## [WHAT THIS TASK INVOLVES]
Leave out the pictures and retype, exactly, the lines below from the line with "Proline in place of binder" up to and including the line with "## 3. Arginine in place of Tyr73", nothing more.

[Stored dataset items]
■ ■ ■ ■ ■ ■ ■

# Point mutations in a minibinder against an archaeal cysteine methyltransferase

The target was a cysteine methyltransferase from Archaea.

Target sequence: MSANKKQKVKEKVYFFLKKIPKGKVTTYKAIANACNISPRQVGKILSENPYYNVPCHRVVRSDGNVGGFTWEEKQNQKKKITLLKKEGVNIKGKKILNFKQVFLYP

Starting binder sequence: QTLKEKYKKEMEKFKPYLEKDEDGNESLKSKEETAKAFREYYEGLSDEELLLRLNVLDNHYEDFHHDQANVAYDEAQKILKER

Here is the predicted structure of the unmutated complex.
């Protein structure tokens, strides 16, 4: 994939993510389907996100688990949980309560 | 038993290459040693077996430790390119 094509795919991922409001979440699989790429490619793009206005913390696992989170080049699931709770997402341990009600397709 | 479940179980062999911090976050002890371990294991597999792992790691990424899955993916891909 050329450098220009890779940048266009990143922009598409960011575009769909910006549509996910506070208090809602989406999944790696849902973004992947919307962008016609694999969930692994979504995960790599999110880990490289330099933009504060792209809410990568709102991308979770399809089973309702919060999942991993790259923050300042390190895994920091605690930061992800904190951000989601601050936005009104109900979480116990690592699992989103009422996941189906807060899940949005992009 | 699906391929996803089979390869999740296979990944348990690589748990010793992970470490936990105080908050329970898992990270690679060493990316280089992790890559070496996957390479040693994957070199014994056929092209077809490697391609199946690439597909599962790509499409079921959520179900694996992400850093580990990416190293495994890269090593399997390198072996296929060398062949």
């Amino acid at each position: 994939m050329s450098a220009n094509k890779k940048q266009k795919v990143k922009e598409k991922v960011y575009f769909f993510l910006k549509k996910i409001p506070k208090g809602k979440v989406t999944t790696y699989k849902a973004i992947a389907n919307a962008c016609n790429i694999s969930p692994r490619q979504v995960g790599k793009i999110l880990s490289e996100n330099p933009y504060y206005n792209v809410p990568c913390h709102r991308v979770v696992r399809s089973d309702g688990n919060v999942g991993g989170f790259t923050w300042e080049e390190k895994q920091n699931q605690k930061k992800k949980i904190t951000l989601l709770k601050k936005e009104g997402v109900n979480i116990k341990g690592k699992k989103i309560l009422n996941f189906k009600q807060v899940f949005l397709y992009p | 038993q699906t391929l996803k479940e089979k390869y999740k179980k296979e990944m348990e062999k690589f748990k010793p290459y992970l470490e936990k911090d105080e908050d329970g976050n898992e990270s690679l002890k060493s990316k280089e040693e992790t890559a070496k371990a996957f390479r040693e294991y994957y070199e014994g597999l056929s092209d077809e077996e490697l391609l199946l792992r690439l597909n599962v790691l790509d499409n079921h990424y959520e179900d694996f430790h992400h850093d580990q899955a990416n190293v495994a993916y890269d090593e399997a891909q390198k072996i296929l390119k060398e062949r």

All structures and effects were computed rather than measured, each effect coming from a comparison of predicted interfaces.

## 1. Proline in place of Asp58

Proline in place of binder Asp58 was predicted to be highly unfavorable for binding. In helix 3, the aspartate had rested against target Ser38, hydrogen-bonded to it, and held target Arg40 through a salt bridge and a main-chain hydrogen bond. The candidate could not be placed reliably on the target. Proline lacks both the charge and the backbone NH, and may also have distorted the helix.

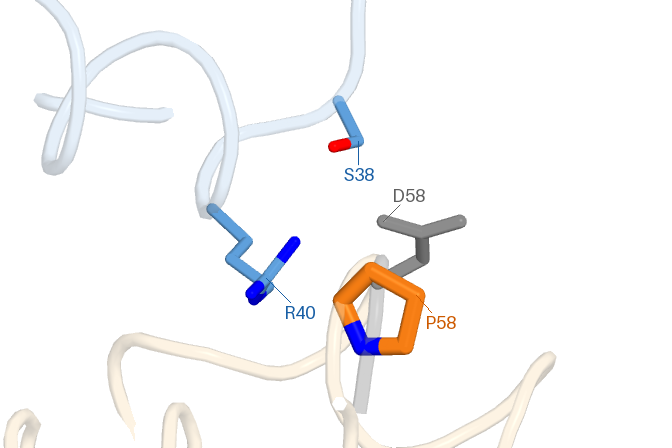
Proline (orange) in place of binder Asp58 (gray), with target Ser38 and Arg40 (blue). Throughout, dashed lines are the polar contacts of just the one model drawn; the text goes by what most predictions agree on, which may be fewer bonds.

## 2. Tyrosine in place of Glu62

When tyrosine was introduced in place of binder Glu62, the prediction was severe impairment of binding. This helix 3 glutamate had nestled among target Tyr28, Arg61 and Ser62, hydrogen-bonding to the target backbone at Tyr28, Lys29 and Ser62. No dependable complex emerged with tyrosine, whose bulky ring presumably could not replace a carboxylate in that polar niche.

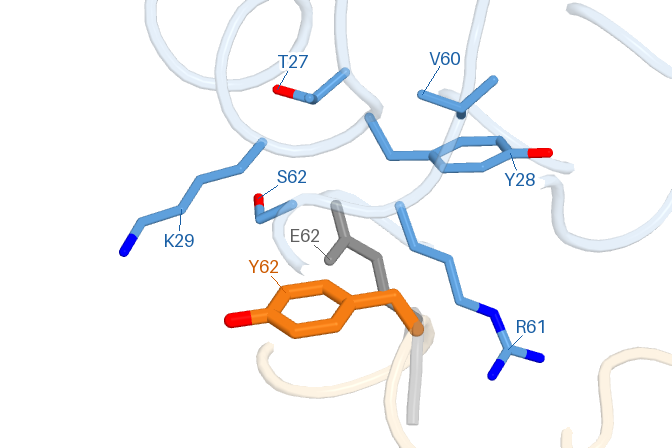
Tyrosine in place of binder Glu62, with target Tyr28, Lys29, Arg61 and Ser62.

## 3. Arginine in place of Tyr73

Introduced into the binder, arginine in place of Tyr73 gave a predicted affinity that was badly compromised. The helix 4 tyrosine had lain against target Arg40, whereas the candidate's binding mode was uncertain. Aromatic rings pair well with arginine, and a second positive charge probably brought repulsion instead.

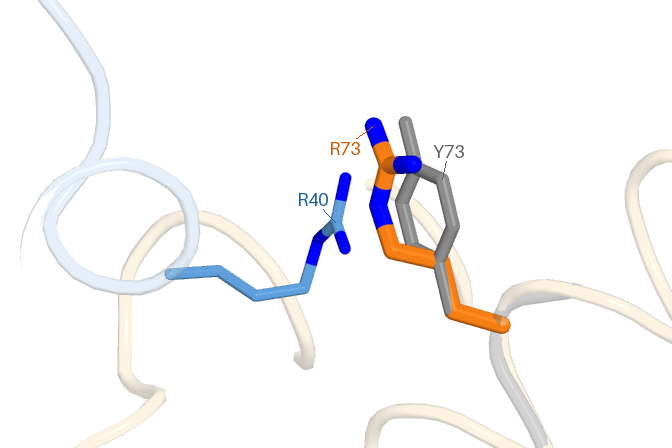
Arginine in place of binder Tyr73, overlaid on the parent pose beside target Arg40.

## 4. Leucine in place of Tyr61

■ ■ ■ ■ ■ ■ ■

## [WORKED SOLUTION]
Proline in place of binder Asp58 was predicted to be highly unfavorable for binding. In helix 3, the aspartate had rested against target Ser38, hydrogen-bonded to it, and held target Arg40 through a salt bridge and a main-chain hydrogen bond. The candidate could not be placed reliably on the target. Proline lacks both the charge and the backbone NH, and may also have distorted the helix.

Proline (orange) in place of binder Asp58 (gray), with target Ser38 and Arg40 (blue). Throughout, dashed lines are the polar contacts of just the one model drawn; the text goes by what most predictions agree on, which may be fewer bonds.

## 2. Tyrosine in place of Glu62

When tyrosine was introduced in place of binder Glu62, the prediction was severe impairment of binding. This helix 3 glutamate had nestled among target Tyr28, Arg61 and Ser62, hydrogen-bonding to the target backbone at Tyr28, Lys29 and Ser62. No dependable complex emerged with tyrosine, whose bulky ring presumably could not replace a carboxylate in that polar niche.

Tyrosine in place of binder Glu62, with target Tyr28, Lys29, Arg61 and Ser62.

## 3. Arginine in place of Tyr73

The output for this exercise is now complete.